> _TASK_
Filter the entries down to the lines containing "SPEMEENLRIFKRILELRIEDLRRRVRREPENEDAKMEARFLEGLVEGIKKGESPEVLYRAVMEYKGRVDPERMPTLYFVIDHALQFLREQIEQ", and copy those lines.

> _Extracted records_
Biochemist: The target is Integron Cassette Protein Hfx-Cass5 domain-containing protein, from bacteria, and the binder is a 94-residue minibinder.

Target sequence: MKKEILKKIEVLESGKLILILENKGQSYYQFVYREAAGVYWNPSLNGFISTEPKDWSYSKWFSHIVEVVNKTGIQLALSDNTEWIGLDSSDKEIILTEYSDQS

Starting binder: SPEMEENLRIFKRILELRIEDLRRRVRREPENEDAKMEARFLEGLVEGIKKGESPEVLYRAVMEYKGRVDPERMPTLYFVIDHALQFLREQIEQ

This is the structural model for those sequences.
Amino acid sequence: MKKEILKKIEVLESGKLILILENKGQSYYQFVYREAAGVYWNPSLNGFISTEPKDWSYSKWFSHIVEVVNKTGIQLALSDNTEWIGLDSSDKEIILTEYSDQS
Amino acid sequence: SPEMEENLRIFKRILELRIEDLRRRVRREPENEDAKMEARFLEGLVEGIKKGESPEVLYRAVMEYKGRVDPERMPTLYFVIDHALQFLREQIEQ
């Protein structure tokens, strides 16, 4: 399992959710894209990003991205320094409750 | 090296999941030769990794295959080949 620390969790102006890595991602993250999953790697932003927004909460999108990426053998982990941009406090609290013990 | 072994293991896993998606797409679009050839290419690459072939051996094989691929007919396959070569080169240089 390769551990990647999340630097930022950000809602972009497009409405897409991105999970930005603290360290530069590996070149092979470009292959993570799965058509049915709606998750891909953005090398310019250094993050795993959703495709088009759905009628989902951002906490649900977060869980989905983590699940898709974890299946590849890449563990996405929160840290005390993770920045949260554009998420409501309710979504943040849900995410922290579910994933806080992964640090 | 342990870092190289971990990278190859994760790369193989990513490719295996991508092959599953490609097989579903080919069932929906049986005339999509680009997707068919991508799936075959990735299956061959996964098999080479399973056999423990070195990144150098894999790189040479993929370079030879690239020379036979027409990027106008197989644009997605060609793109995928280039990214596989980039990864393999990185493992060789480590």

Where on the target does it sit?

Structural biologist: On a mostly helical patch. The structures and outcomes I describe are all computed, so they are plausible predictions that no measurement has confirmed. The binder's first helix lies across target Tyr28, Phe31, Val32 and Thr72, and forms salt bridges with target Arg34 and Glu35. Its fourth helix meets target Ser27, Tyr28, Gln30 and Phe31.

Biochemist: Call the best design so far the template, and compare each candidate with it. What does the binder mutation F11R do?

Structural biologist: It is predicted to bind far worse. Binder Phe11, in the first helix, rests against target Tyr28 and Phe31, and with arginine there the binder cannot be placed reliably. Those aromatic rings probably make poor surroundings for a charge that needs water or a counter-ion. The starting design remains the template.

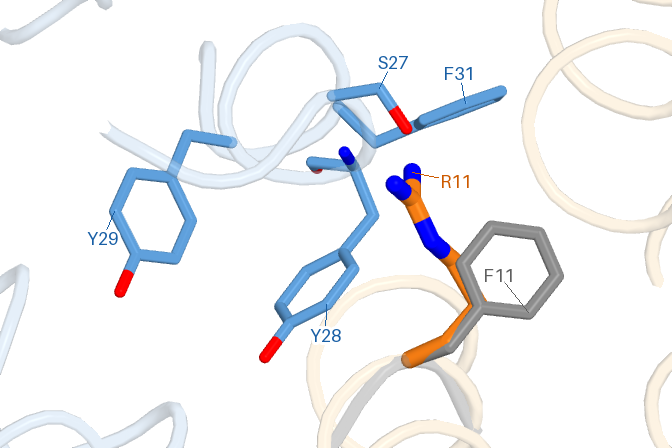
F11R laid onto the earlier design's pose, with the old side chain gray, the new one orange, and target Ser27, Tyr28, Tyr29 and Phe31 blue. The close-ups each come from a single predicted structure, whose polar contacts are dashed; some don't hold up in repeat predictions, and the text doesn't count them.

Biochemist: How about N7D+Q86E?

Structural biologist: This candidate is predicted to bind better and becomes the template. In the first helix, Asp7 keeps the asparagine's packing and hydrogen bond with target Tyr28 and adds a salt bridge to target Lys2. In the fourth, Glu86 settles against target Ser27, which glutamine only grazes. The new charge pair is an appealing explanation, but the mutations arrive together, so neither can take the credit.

> _TASK SOLUTION_
Starting binder: SPEMEENLRIFKRILELRIEDLRRRVRREPENEDAKMEARFLEGLVEGIKKGESPEVLYRAVMEYKGRVDPERMPTLYFVIDHALQFLREQIEQ
Amino acid sequence: SPEMEENLRIFKRILELRIEDLRRRVRREPENEDAKMEARFLEGLVEGIKKGESPEVLYRAVMEYKGRVDPERMPTLYFVIDHALQFLREQIEQ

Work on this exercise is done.